Long-term vision and potential impact

The BioDBCore implementation will take place in three phases: (i) consultation with interested parties; (ii) collaborative development of the minimal information list. To help establish requirements, some examples can be found on the BioDBCore page of the ISB and moreover the APBioNet’s BioDB100 initiative will be used to develop further working examples (11); and (iii) in the longer term, completion of stable guidelines and their implementation as a public submission web site that will allow data entry and easy update by database providers, in collaboration with the existing database collections and the BioSharing standards portal to reduce duplication of effort. Many of the members of the BioDBCore working group have experience and expertise in establishing such services.

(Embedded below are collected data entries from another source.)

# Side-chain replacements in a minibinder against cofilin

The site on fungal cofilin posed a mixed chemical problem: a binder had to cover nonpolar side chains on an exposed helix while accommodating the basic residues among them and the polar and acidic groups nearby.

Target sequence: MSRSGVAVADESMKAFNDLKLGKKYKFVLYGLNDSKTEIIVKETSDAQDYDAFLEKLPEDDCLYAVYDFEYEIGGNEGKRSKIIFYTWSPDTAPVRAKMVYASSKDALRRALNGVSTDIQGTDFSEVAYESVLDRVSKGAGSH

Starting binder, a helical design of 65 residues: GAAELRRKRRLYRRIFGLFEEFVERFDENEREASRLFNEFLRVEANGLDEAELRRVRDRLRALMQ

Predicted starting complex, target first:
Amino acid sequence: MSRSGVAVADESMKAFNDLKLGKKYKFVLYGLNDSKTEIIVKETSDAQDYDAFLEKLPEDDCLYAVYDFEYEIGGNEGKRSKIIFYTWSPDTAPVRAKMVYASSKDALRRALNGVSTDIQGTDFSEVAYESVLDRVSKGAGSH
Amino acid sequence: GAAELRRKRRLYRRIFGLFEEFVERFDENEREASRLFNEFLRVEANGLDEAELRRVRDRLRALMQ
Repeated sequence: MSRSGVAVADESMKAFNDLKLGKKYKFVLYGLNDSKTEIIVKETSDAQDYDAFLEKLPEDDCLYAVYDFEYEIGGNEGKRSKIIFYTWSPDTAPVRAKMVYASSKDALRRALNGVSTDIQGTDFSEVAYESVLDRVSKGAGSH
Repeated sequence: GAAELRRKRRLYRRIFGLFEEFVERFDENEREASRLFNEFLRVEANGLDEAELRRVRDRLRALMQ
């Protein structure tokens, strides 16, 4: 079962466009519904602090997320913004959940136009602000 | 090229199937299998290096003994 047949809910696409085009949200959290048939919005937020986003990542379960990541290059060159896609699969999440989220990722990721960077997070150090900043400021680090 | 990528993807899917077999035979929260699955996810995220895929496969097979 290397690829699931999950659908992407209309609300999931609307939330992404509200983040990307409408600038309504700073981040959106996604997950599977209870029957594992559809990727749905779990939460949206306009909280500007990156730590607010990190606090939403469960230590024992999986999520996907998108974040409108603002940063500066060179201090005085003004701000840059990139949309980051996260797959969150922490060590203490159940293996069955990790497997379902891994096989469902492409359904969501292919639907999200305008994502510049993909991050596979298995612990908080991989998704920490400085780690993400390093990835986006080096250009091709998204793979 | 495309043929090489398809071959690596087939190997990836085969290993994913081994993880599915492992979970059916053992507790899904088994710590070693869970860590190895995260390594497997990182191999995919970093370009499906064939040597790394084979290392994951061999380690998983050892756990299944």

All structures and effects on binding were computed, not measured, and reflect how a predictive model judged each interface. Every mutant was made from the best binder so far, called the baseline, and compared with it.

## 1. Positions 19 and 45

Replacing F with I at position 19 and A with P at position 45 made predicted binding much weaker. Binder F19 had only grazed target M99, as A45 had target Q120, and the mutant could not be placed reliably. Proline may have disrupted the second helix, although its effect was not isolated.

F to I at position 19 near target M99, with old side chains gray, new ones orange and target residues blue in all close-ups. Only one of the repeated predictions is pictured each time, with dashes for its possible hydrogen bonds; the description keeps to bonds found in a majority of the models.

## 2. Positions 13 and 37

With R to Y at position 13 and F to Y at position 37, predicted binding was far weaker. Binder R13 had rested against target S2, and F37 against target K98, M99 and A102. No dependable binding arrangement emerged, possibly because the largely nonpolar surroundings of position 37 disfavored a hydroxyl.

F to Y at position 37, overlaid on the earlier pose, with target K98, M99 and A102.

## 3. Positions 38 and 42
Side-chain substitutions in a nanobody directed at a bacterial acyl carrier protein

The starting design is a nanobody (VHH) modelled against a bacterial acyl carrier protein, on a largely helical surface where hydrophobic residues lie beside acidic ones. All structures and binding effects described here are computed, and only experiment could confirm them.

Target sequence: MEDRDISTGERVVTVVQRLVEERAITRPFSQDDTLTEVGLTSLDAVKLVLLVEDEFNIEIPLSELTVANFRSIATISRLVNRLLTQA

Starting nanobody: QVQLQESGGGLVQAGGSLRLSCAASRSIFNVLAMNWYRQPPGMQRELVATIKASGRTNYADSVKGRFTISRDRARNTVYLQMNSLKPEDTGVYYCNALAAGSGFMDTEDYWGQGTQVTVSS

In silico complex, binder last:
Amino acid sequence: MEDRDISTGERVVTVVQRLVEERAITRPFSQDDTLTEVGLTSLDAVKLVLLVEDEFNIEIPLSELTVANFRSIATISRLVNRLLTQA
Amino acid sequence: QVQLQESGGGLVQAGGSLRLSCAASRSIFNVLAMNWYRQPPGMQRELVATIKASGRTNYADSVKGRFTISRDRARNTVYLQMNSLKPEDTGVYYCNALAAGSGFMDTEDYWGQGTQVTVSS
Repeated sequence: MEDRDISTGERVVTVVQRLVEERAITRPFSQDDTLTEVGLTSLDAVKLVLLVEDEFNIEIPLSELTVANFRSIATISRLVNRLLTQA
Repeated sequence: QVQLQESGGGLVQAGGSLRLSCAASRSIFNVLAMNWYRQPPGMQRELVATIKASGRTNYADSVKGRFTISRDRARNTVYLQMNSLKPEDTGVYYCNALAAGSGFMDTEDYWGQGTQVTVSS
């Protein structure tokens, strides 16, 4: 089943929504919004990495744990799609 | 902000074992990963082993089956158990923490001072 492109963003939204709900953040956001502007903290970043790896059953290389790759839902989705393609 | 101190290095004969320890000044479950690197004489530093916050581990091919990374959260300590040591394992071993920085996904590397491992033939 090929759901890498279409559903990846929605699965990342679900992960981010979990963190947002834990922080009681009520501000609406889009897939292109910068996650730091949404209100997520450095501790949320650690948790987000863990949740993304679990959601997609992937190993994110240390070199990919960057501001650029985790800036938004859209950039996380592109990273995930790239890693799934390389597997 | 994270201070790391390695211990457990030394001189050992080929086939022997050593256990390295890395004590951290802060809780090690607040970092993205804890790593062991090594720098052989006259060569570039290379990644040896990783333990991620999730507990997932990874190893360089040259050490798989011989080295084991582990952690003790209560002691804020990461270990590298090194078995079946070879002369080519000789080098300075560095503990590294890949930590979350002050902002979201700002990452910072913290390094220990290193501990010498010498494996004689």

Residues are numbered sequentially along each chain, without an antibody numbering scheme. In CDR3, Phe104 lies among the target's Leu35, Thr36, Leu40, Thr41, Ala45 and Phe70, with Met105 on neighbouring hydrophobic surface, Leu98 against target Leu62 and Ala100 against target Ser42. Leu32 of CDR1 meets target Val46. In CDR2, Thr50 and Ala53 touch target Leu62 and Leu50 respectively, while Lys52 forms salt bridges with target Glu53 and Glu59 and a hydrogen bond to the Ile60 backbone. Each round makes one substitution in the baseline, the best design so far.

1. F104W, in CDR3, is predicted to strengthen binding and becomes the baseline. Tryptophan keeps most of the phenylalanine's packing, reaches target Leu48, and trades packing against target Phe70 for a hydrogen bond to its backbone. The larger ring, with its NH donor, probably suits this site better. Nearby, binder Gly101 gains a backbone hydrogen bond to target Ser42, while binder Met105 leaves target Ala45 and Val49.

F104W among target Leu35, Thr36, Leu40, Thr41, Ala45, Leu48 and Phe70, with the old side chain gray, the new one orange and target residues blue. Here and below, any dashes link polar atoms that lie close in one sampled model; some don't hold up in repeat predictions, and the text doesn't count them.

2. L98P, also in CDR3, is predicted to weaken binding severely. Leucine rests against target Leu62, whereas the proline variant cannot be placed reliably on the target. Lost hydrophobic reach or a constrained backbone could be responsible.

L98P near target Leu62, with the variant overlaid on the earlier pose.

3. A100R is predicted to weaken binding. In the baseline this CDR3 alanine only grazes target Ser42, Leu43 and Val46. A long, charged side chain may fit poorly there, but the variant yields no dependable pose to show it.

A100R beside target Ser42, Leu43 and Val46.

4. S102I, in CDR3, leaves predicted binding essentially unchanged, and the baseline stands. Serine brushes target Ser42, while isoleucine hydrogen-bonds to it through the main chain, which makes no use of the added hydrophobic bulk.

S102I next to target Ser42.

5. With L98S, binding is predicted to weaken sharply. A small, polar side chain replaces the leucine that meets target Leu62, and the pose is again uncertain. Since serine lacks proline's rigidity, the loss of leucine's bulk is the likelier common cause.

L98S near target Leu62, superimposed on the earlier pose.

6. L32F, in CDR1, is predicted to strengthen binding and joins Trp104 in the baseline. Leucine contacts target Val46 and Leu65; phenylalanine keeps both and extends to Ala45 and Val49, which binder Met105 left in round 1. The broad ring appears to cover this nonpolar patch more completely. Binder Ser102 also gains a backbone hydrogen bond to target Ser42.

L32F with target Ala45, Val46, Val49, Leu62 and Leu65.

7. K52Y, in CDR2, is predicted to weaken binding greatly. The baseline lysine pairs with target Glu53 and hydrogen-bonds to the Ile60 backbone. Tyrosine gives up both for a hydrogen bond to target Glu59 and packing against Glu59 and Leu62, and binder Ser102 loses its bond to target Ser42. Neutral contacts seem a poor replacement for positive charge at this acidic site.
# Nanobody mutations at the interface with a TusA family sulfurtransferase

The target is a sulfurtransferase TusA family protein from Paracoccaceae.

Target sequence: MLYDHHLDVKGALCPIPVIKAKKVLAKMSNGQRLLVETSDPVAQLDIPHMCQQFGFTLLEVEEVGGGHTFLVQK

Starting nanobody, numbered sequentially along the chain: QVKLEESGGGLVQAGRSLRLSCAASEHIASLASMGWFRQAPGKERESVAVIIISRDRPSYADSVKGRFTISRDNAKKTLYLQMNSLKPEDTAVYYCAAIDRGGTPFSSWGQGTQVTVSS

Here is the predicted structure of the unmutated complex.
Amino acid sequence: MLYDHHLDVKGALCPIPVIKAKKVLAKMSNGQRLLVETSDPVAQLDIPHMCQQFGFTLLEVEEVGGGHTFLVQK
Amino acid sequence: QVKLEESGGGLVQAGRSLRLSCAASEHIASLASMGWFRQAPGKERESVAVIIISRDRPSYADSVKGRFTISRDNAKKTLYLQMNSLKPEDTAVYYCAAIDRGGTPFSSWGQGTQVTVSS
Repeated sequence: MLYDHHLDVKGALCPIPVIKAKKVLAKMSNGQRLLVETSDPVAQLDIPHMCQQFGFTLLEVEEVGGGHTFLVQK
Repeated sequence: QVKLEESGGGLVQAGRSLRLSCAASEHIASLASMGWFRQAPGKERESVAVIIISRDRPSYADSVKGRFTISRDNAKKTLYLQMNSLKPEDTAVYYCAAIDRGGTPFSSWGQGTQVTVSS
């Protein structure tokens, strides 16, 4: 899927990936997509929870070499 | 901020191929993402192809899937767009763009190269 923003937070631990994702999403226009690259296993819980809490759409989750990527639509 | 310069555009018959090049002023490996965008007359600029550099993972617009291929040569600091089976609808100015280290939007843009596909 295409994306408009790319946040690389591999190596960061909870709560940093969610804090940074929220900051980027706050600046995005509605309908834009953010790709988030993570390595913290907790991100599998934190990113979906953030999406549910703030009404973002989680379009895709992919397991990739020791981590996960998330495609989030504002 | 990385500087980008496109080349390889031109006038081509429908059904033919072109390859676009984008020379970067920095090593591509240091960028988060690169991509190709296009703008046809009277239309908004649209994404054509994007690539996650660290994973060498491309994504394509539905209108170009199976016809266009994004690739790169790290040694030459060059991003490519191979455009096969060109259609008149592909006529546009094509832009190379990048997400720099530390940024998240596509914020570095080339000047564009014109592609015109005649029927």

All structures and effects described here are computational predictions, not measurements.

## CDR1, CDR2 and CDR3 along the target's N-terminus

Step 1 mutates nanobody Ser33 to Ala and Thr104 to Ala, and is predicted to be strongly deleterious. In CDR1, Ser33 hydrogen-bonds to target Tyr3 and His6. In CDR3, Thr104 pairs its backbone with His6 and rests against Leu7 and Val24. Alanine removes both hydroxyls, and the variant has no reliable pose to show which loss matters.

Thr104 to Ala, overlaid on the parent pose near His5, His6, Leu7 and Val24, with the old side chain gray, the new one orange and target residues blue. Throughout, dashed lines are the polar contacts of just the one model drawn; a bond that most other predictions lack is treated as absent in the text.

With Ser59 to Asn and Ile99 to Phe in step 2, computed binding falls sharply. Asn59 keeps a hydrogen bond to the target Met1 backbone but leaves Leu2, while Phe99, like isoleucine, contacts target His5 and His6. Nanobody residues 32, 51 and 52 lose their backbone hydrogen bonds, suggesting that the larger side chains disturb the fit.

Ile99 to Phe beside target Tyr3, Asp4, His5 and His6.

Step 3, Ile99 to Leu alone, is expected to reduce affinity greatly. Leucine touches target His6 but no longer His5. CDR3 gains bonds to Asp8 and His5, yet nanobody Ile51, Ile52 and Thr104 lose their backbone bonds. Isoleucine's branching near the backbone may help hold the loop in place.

We are aware that the adoption of this specification requires significant effort from all participating groups. However, the long-term benefits, both for the specific adopters and for the community as a whole provides considerable compensation for this effort. The complete, uniform and centralized descriptions of databases should benefit both users and data providers by providing easy access to the scope of each resource. This will be particularly valuable for specialized resources that are only used within with a restricted research community. We envisage that having such rich information readily available may facilitate collaboration between resources currently outside each other’s immediate networks. We expect the BioDBCore guideline to be useful not only to users of life sciences resources, but also to drive the evolution of databases themselves. For example, the initial version of BioDBCore includes a field to describe data-submission policies. Currently, many databases do not provide such documents. We hope that by including such a field in BioDBCore, they will be encouraged to develop them. A longer term application of the information captured by BioDBCore is to allow bird’s eye views of the database world to emerge by drawing connections between them into a resource network, showing the flow of data between different sites and how each complements the other.

Conflict of interest. None declared.